[Exercise requirements]
Each record must be retyped word for word.

■ ■ ■ ■

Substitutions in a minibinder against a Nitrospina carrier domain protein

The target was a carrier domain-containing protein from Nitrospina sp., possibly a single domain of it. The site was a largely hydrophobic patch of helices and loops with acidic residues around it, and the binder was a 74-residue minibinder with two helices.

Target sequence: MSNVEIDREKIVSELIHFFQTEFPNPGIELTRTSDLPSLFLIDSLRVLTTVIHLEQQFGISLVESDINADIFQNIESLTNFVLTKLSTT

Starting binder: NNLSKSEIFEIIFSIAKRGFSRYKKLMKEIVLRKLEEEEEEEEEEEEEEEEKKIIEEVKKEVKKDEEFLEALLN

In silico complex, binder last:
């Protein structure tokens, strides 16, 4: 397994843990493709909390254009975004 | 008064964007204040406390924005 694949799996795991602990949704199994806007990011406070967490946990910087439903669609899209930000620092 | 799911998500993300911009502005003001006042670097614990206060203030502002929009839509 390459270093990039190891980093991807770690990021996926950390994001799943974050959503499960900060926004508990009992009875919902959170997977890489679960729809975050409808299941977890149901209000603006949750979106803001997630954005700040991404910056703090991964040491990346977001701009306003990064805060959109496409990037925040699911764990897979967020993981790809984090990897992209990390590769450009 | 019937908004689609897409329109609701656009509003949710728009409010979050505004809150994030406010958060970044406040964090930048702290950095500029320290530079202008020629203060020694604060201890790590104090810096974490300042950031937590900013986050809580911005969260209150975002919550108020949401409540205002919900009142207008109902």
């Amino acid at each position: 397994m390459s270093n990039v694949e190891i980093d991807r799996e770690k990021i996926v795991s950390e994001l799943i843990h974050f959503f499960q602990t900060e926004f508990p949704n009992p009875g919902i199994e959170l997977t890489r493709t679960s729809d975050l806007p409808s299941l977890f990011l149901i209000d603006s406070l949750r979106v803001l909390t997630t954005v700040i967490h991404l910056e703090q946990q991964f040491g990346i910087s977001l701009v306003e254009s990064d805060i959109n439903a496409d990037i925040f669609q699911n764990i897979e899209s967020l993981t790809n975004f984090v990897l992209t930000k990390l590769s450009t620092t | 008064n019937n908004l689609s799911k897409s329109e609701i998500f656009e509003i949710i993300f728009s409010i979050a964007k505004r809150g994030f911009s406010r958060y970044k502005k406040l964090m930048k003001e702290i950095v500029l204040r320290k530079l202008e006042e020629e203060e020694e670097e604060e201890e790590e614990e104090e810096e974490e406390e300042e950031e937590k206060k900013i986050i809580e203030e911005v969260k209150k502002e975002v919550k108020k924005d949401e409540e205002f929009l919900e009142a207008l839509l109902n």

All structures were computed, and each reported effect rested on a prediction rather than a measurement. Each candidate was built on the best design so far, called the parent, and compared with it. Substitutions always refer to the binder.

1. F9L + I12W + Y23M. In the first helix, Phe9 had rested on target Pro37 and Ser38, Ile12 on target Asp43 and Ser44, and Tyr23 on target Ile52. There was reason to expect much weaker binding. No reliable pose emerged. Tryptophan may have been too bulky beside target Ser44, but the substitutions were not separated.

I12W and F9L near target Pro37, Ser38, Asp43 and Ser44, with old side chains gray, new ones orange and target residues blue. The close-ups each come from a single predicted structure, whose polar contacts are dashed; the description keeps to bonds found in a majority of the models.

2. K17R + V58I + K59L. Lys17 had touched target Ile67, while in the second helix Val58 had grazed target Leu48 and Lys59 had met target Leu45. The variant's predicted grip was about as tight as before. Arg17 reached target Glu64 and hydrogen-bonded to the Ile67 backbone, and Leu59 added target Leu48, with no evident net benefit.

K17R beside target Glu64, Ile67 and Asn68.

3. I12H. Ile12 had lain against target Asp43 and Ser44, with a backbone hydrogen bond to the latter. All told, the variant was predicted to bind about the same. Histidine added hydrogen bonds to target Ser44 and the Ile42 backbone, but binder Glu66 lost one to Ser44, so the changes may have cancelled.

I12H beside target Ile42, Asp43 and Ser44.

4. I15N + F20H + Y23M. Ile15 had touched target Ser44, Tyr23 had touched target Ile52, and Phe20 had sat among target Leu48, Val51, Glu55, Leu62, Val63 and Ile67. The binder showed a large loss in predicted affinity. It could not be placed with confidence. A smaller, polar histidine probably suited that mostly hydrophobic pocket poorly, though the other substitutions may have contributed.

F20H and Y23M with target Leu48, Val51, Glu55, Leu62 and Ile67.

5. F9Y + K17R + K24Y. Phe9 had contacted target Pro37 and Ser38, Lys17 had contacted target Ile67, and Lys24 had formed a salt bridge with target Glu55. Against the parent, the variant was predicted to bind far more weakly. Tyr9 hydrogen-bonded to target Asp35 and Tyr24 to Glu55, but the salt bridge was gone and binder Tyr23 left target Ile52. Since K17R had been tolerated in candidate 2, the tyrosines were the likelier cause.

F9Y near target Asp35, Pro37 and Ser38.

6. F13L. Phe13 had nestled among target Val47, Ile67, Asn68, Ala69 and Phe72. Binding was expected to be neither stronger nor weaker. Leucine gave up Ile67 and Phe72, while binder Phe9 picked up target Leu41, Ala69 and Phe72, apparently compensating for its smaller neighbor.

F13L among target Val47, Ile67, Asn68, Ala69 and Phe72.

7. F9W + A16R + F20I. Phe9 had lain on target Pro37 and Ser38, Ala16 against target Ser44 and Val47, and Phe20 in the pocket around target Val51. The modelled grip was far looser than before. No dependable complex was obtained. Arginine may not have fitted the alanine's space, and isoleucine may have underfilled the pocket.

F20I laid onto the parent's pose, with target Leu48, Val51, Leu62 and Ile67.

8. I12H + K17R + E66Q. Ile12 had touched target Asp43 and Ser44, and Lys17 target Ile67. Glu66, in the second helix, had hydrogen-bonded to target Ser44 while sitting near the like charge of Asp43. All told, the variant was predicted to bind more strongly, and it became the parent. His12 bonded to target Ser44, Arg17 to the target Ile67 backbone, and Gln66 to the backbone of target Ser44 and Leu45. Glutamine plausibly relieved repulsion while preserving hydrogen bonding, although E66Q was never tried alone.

■ ■ ■ ■

[Completed task]
Substitutions in a minibinder against a Nitrospina carrier domain protein

The target was a carrier domain-containing protein from Nitrospina sp., possibly a single domain of it. The site was a largely hydrophobic patch of helices and loops with acidic residues around it, and the binder was a 74-residue minibinder with two helices.

Target sequence: MSNVEIDREKIVSELIHFFQTEFPNPGIELTRTSDLPSLFLIDSLRVLTTVIHLEQQFGISLVESDINADIFQNIESLTNFVLTKLSTT

Starting binder: NNLSKSEIFEIIFSIAKRGFSRYKKLMKEIVLRKLEEEEEEEEEEEEEEEEKKIIEEVKKEVKKDEEFLEALLN

In silico complex, binder last:
């Protein structure tokens, strides 16, 4: 397994843990493709909390254009975004 | 008064964007204040406390924005 694949799996795991602990949704199994806007990011406070967490946990910087439903669609899209930000620092 | 799911998500993300911009502005003001006042670097614990206060203030502002929009839509 390459270093990039190891980093991807770690990021996926950390994001799943974050959503499960900060926004508990009992009875919902959170997977890489679960729809975050409808299941977890149901209000603006949750979106803001997630954005700040991404910056703090991964040491990346977001701009306003990064805060959109496409990037925040699911764990897979967020993981790809984090990897992209990390590769450009 | 019937908004689609897409329109609701656009509003949710728009409010979050505004809150994030406010958060970044406040964090930048702290950095500029320290530079202008020629203060020694604060201890790590104090810096974490300042950031937590900013986050809580911005969260209150975002919550108020949401409540205002919900009142207008109902």
């Amino acid at each position: 397994m390459s270093n990039v694949e190891i980093d991807r799996e770690k990021i996926v795991s950390e994001l799943i843990h974050f959503f499960q602990t900060e926004f508990p949704n009992p009875g919902i199994e959170l997977t890489r493709t679960s729809d975050l806007p409808s299941l977890f990011l149901i209000d603006s406070l949750r979106v803001l909390t997630t954005v700040i967490h991404l910056e703090q946990q991964f040491g990346i910087s977001l701009v306003e254009s990064d805060i959109n439903a496409d990037i925040f669609q699911n764990i897979e899209s967020l993981t790809n975004f984090v990897l992209t930000k990390l590769s450009t620092t | 008064n019937n908004l689609s799911k897409s329109e609701i998500f656009e509003i949710i993300f728009s409010i979050a964007k505004r809150g994030f911009s406010r958060y970044k502005k406040l964090m930048k003001e702290i950095v500029l204040r320290k530079l202008e006042e020629e203060e020694e670097e604060e201890e790590e614990e104090e810096e974490e406390e300042e950031e937590k206060k900013i986050i809580e203030e911005v969260k209150k502002e975002v919550k108020k924005d949401e409540e205002f929009l919900e009142a207008l839509l109902n």

All structures were computed, and each reported effect rested on a prediction rather than a measurement. Each candidate was built on the best design so far, called the parent, and compared with it. Substitutions always refer to the binder.

1. F9L + I12W + Y23M. In the first helix, Phe9 had rested on target Pro37 and Ser38, Ile12 on target Asp43 and Ser44, and Tyr23 on target Ile52. There was reason to expect much weaker binding. No reliable pose emerged. Tryptophan may have been too bulky beside target Ser44, but the substitutions were not separated.

I12W and F9L near target Pro37, Ser38, Asp43 and Ser44, with old side chains gray, new ones orange and target residues blue. The close-ups each come from a single predicted structure, whose polar contacts are dashed; the description keeps to bonds found in a majority of the models.

2. K17R + V58I + K59L. Lys17 had touched target Ile67, while in the second helix Val58 had grazed target Leu48 and Lys59 had met target Leu45. The variant's predicted grip was about as tight as before. Arg17 reached target Glu64 and hydrogen-bonded to the Ile67 backbone, and Leu59 added target Leu48, with no evident net benefit.

K17R beside target Glu64, Ile67 and Asn68.

3. I12H. Ile12 had lain against target Asp43 and Ser44, with a backbone hydrogen bond to the latter. All told, the variant was predicted to bind about the same. Histidine added hydrogen bonds to target Ser44 and the Ile42 backbone, but binder Glu66 lost one to Ser44, so the changes may have cancelled.

I12H beside target Ile42, Asp43 and Ser44.

4. I15N + F20H + Y23M. Ile15 had touched target Ser44, Tyr23 had touched target Ile52, and Phe20 had sat among target Leu48, Val51, Glu55, Leu62, Val63 and Ile67. The binder showed a large loss in predicted affinity. It could not be placed with confidence. A smaller, polar histidine probably suited that mostly hydrophobic pocket poorly, though the other substitutions may have contributed.

F20H and Y23M with target Leu48, Val51, Glu55, Leu62 and Ile67.

5. F9Y + K17R + K24Y. Phe9 had contacted target Pro37 and Ser38, Lys17 had contacted target Ile67, and Lys24 had formed a salt bridge with target Glu55. Against the parent, the variant was predicted to bind far more weakly. Tyr9 hydrogen-bonded to target Asp35 and Tyr24 to Glu55, but the salt bridge was gone and binder Tyr23 left target Ile52. Since K17R had been tolerated in candidate 2, the tyrosines were the likelier cause.

F9Y near target Asp35, Pro37 and Ser38.

6. F13L. Phe13 had nestled among target Val47, Ile67, Asn68, Ala69 and Phe72. Binding was expected to be neither stronger nor weaker. Leucine gave up Ile67 and Phe72, while binder Phe9 picked up target Leu41, Ala69 and Phe72, apparently compensating for its smaller neighbor.

F13L among target Val47, Ile67, Asn68, Ala69 and Phe72.

7. F9W + A16R + F20I. Phe9 had lain on target Pro37 and Ser38, Ala16 against target Ser44 and Val47, and Phe20 in the pocket around target Val51. The modelled grip was far looser than before. No dependable complex was obtained. Arginine may not have fitted the alanine's space, and isoleucine may have underfilled the pocket.

F20I laid onto the parent's pose, with target Leu48, Val51, Leu62 and Ile67.

8. I12H + K17R + E66Q. Ile12 had touched target Asp43 and Ser44, and Lys17 target Ile67. Glu66, in the second helix, had hydrogen-bonded to target Ser44 while sitting near the like charge of Asp43. All told, the variant was predicted to bind more strongly, and it became the parent. His12 bonded to target Ser44, Arg17 to the target Ile67 backbone, and Gln66 to the backbone of target Ser44 and Leu45. Glutamine plausibly relieved repulsion while preserving hydrogen bonding, although E66Q was never tried alone.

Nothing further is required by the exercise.